DATA PROVIDED

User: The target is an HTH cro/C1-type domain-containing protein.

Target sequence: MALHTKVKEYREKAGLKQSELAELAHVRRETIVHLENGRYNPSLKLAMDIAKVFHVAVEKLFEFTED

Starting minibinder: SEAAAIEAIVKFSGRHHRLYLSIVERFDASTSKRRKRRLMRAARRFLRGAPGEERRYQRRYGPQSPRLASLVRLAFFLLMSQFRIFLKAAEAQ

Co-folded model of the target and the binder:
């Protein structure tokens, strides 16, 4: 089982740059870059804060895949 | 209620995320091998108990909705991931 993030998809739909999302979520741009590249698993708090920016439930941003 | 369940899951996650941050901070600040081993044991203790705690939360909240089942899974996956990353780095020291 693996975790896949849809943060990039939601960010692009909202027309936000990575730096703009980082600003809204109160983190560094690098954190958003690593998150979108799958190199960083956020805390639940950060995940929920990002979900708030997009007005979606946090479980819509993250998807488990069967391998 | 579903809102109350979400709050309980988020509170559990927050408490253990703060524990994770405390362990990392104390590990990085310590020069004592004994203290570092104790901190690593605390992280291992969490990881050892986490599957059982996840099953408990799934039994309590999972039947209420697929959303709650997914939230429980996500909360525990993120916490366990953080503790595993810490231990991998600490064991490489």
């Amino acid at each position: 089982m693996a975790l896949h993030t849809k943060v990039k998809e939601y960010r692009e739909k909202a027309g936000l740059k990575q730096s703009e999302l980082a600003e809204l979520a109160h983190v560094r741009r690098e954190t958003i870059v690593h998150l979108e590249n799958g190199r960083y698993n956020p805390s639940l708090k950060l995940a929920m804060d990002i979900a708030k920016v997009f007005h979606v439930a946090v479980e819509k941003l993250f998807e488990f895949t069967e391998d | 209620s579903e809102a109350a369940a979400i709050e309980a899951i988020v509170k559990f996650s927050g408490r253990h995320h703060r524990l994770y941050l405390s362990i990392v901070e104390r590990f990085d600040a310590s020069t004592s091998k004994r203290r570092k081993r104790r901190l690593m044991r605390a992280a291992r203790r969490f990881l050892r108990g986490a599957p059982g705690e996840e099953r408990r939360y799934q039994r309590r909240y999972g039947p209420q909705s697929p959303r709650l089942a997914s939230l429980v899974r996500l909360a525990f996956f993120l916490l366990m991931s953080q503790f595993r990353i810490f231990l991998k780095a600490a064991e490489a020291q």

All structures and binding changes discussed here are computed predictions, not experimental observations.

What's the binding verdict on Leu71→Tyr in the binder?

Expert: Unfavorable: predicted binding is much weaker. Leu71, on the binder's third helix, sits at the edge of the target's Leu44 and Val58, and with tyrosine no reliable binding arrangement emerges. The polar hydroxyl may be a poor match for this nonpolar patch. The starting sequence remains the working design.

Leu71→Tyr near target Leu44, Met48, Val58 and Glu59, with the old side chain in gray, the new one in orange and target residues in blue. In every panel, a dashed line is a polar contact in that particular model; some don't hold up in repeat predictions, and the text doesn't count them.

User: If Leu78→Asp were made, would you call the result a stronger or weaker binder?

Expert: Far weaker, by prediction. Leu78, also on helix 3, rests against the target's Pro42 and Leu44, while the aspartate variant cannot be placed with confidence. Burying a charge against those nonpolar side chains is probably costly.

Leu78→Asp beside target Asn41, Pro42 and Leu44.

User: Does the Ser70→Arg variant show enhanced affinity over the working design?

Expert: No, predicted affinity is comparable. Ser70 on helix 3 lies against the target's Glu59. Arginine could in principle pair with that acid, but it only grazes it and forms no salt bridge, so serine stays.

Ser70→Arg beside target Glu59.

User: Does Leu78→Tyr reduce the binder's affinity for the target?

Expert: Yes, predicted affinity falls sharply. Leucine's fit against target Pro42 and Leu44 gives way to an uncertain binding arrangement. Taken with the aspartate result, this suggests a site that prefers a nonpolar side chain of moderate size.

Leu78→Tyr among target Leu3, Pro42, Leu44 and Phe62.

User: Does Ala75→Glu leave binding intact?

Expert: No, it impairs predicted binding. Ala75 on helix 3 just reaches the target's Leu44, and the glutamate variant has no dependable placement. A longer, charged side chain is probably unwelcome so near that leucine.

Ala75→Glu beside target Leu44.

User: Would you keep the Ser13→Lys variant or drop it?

BRIEF
Take the line that contains "Expert: Yes, predicted" and each line after it through the end of the records, and repeat them all exactly. Nothing else.

WRITTEN REPLY
Expert: Yes, predicted affinity falls sharply. Leucine's fit against target Pro42 and Leu44 gives way to an uncertain binding arrangement. Taken with the aspartate result, this suggests a site that prefers a nonpolar side chain of moderate size.

Leu78→Tyr among target Leu3, Pro42, Leu44 and Phe62.

User: Does Ala75→Glu leave binding intact?

Expert: No, it impairs predicted binding. Ala75 on helix 3 just reaches the target's Leu44, and the glutamate variant has no dependable placement. A longer, charged side chain is probably unwelcome so near that leucine.

Ala75→Glu beside target Leu44.

User: Would you keep the Ser13→Lys variant or drop it?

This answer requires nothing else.